Swedish Company, Ericsson Finds 5G Growth Amid Ongoing Pandemic

Ericsson has been faced with a massive uptick in mobile network usage and the company expects 5G services will be accelerated due to the ongoing pandemic affecting nearly every country across the globe. The Swedish company expanded its forecast for “5G subscriptions from 2.6 billion to 2.8 billion by 2025,” continuing that some advancements will take place by the end of 2020.

This prediction contradicts comments made earlier this year, when Ericsson executives laid out concerns that 5G deployments could be delayed in Europe due to the pandemic. The initial comments stemmed from concerns that surrounded the ability to get access to operators amid restrictions put in place to slow the spread of the virus. 

“We are working hard to do what we can to contribute to the efforts to contain and slow down the pandemic. In our new common reality, the importance of strong and reliable communications networks is greater than ever,” CEO Börje Ekholm said.

“Fortunately, the impact of our supply chain has been so far limited and we’re closely monitoring the situation and ensuring we have plans in place to increase our resilience,” he added. “Even when a country goes into lockdown, our engineers are still active in order to keep the networks up and running.”

Ekholm added that they’ve seen several “transformative changes” the past two months.  Changes including a transfer in usage from business areas to more residential areas with about an “average traffic increase of about 20% in many networks.” He went on to thank engineers and operators for adapting and to these changes quickly without hindering service. 

Ericsson is not immune to remote workforce challenges thousands of other businesses all over the world have had to adapt to. The company is addressing these short-term hurdles by increasing investments in development and research and fast-tracking its own shift to digitization powered by an 85,000-strong remote workforce.

“More than ever, connectivity is key,” Ekholm said. “With the spread of COVID-19, fixed and mobile telecommunications networks have become an even bigger part of the critical infrastructure, showing the importance of quality in the connectivity. But today’s demands for network quality and capacity are not really new developments. In fact, they have been driving market demand for a lot longer and to a much greater extent than most will probably realize.”
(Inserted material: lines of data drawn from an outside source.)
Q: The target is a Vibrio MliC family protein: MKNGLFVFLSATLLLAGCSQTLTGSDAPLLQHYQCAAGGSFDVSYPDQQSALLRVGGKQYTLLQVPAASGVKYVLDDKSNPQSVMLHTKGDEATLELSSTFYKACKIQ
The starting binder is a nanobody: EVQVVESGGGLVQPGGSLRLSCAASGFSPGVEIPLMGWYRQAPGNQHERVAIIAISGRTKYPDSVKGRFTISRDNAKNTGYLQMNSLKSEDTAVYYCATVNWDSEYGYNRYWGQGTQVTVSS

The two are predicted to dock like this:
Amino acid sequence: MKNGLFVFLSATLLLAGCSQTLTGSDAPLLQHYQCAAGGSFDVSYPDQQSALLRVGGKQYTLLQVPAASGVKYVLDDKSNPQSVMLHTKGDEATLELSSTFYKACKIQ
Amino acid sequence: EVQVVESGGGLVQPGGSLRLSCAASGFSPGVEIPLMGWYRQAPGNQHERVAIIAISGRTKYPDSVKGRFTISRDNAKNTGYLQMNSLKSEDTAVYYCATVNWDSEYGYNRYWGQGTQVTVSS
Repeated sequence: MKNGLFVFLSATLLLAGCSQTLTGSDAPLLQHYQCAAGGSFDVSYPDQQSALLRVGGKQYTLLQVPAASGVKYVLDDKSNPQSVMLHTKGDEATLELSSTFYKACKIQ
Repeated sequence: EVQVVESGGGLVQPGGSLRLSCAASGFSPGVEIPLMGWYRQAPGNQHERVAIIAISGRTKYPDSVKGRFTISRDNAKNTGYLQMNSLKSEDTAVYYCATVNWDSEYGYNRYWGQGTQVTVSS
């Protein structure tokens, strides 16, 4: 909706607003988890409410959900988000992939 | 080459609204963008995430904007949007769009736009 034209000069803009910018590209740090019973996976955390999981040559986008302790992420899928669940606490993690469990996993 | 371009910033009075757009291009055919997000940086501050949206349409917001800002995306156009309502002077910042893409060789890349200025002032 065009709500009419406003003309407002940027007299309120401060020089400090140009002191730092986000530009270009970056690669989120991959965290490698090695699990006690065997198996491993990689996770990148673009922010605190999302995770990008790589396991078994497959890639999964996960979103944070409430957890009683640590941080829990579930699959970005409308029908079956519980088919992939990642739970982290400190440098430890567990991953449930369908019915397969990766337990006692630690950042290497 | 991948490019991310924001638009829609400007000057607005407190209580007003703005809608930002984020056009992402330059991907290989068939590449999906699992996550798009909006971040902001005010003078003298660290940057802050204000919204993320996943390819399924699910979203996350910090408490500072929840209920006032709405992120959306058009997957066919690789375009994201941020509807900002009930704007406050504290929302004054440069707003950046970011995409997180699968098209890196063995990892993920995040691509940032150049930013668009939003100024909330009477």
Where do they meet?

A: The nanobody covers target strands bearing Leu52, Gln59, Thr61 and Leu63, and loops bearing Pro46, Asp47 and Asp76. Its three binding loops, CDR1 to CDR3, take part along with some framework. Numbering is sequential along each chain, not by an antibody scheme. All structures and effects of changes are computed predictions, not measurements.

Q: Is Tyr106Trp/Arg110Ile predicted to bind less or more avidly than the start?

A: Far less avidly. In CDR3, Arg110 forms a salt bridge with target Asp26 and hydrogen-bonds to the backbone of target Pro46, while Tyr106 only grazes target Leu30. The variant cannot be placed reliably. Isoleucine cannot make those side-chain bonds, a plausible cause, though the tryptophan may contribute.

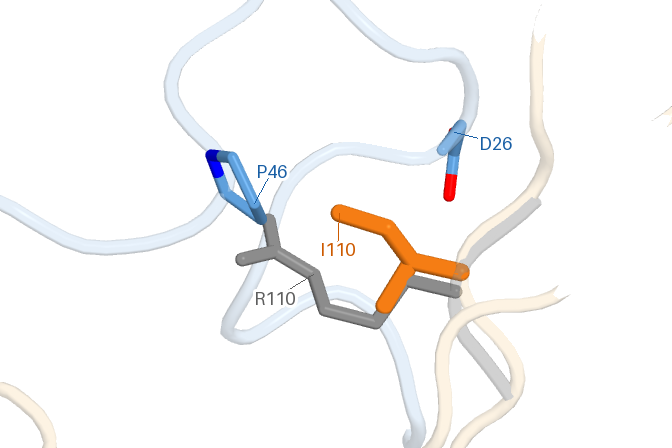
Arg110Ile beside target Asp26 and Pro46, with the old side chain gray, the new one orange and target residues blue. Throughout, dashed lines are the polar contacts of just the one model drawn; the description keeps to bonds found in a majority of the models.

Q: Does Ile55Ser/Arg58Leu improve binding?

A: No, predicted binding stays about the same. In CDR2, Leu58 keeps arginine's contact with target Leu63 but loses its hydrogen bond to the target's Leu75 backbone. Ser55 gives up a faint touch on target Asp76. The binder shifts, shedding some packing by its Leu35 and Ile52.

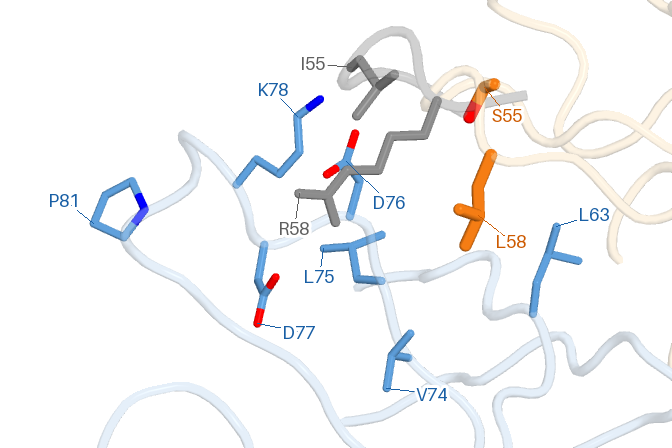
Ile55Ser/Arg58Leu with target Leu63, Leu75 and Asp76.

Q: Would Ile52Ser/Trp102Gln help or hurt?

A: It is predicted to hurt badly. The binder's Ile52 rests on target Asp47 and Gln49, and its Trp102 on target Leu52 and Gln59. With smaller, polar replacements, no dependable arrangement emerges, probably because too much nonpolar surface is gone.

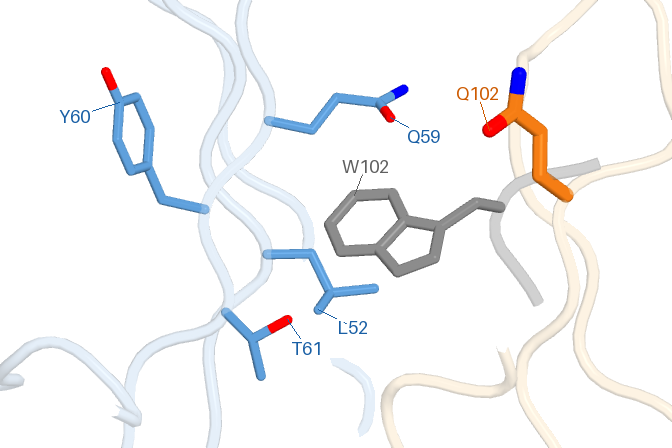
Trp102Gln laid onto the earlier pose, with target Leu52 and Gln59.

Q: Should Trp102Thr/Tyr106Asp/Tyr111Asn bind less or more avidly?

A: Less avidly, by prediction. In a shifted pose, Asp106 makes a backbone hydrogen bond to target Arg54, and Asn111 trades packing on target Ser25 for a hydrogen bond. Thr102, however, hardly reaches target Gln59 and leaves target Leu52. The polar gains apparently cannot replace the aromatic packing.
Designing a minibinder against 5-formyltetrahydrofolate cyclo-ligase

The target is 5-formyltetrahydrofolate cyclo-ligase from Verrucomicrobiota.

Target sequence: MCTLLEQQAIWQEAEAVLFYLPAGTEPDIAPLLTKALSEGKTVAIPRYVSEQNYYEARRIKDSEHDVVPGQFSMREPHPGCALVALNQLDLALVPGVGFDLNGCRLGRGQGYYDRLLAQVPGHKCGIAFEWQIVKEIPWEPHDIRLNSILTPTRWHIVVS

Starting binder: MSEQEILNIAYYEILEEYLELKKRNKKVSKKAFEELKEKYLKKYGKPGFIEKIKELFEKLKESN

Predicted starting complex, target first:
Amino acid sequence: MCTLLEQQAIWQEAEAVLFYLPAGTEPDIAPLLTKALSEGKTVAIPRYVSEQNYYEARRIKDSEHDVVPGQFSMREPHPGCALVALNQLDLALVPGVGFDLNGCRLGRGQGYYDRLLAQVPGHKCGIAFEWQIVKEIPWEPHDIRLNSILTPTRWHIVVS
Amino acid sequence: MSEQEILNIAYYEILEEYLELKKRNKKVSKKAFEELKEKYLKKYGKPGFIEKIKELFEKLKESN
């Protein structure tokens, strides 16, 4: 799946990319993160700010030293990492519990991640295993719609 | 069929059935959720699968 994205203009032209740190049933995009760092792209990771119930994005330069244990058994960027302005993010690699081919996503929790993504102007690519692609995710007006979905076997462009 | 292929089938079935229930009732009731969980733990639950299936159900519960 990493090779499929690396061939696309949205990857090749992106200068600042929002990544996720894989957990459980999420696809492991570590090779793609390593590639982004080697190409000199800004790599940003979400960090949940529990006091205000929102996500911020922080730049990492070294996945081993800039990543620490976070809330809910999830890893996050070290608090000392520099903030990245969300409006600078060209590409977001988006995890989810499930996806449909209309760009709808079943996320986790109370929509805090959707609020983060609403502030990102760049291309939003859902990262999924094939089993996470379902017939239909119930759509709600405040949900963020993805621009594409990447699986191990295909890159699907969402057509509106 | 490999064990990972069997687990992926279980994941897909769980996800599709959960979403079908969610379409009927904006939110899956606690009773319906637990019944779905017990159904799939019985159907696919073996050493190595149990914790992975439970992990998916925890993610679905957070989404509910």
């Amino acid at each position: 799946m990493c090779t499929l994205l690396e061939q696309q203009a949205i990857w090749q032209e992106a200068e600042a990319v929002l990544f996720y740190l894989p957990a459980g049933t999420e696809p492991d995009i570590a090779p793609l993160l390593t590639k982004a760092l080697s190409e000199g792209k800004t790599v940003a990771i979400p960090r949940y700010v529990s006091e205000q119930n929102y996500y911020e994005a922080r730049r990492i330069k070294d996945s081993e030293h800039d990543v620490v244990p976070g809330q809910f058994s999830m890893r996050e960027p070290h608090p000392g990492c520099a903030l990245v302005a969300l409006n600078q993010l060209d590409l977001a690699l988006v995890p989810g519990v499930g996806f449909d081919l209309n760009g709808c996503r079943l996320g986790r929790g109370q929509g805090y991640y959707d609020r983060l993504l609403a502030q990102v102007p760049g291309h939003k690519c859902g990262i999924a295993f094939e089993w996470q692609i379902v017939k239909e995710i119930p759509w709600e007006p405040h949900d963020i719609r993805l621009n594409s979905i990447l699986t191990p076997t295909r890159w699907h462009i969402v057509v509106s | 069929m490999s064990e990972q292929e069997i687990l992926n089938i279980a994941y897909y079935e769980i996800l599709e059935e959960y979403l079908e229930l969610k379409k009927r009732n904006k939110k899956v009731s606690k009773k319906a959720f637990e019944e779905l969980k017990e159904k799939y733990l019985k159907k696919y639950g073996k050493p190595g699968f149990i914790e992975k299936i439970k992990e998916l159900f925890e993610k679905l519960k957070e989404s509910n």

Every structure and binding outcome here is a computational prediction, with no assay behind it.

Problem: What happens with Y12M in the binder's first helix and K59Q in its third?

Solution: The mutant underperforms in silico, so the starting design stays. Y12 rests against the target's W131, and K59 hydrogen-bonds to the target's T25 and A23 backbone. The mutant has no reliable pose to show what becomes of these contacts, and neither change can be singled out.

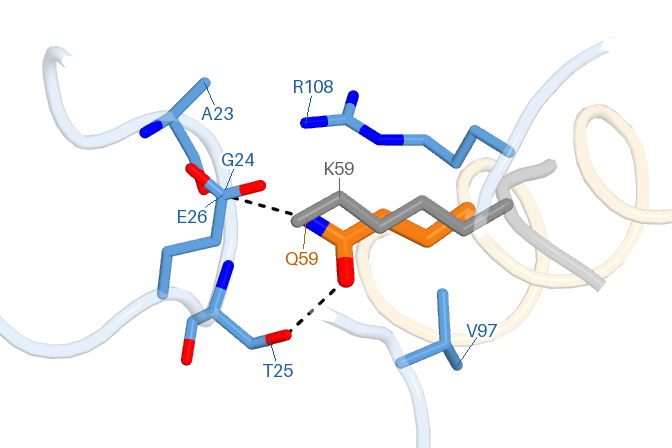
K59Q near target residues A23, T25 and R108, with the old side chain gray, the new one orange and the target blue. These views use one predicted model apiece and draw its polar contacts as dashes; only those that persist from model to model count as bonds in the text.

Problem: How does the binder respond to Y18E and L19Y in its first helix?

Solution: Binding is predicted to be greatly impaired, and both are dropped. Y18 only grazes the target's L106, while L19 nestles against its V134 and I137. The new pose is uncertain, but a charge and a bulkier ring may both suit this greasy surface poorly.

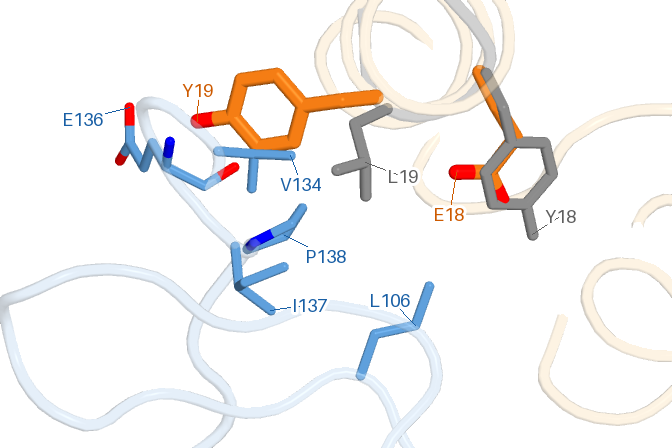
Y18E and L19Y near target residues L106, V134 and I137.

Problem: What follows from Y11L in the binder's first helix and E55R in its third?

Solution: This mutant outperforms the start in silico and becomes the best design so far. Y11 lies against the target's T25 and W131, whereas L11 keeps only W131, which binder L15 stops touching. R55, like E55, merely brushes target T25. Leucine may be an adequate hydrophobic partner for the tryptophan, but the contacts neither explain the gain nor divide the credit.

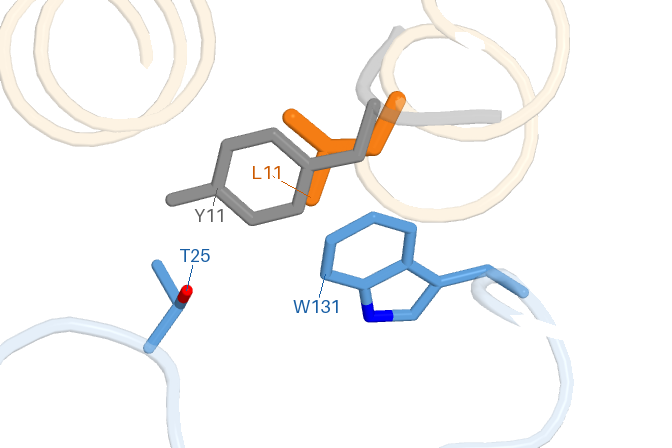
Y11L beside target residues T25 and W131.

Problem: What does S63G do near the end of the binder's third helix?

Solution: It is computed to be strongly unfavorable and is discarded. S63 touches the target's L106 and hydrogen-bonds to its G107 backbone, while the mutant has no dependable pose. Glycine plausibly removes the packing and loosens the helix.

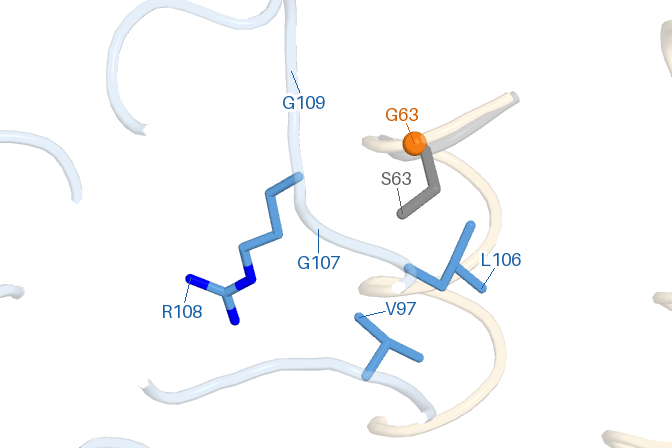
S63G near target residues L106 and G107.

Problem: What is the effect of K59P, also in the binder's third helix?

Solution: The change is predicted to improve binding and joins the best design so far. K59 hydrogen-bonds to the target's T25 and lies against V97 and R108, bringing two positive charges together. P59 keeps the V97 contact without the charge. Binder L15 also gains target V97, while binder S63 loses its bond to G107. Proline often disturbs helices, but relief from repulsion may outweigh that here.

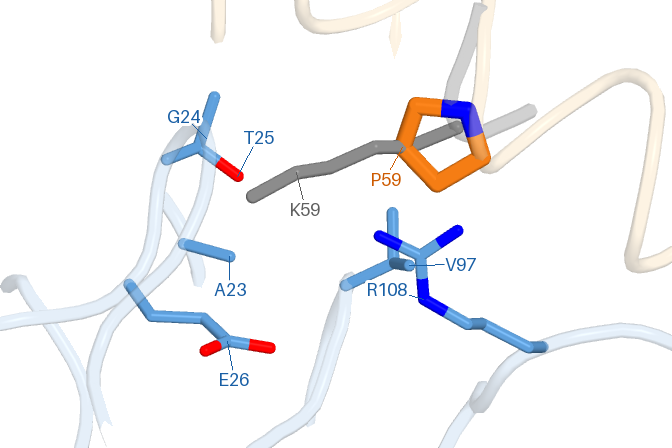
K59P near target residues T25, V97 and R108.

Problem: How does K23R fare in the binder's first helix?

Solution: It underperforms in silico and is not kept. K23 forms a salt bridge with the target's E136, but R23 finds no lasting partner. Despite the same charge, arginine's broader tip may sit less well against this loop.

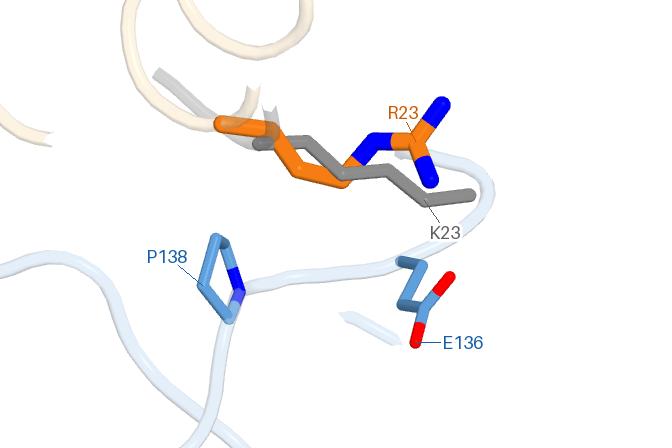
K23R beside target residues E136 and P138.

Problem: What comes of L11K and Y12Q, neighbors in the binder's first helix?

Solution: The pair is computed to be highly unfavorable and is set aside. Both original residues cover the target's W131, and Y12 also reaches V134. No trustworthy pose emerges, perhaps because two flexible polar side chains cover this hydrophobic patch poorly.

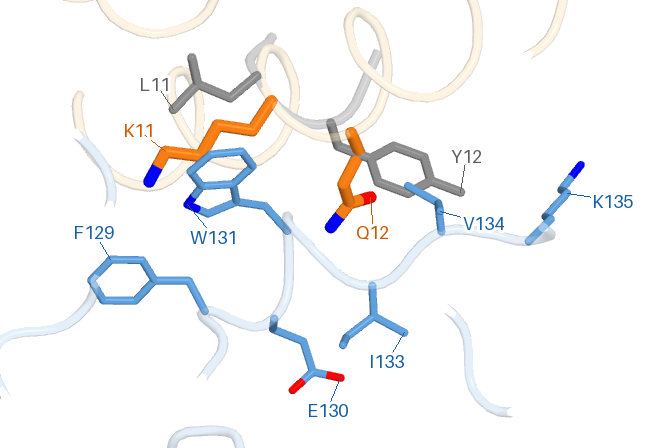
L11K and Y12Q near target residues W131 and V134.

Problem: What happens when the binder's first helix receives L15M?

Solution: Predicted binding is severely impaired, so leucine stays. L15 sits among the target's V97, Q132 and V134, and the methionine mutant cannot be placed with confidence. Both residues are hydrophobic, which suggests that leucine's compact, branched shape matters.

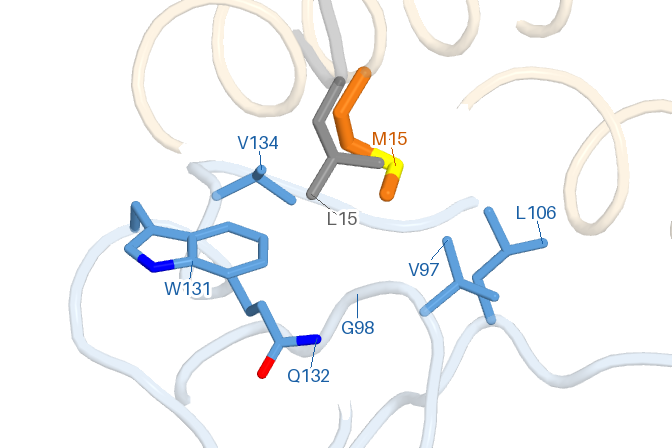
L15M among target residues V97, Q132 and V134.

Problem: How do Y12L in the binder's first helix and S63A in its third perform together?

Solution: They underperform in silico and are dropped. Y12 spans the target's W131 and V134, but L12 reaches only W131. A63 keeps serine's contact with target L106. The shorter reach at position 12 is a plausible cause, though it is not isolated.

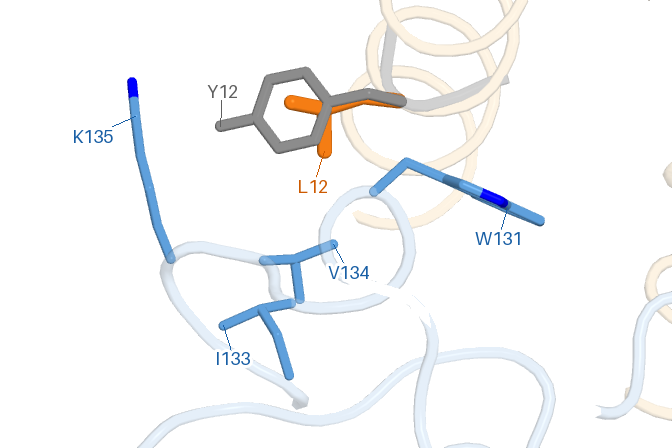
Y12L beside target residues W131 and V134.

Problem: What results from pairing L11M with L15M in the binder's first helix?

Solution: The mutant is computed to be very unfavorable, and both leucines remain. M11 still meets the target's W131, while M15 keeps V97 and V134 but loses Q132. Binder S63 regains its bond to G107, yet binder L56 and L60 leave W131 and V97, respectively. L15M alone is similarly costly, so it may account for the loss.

Ericsson’s most recent data implies that the higher-performing networks “are also the lowest churn and highest average per user” compared to competitors with more difficult infrastructure. They always presumed that network capacity is important and they now have the research to back it up.

Ericsson’s most recent data suggests that the higher-performing networks “are also the lowest churn and highest average per user” when compared with competitors with a less sophisticated infrastructure. “We have always believed network quality matters and now we can show it with data,” Ekholm said. 

“We expect quality mobile connectivity to be of even greater importance in the 5G era. 5G offers service providers an opportunity to gain first-mover advantage and create a significant network performance gap compared to the competition,” he said. “Put simply, the next three years will determine the 5G business landscape.”

Ericsson finished the first quarter of the year with 86 commercial 5G contracts and 29 live 5G networks. Ekholm informed shareholders that the company expects a “tad softer second quarter” because of the ongoing COVID-19 pandemic.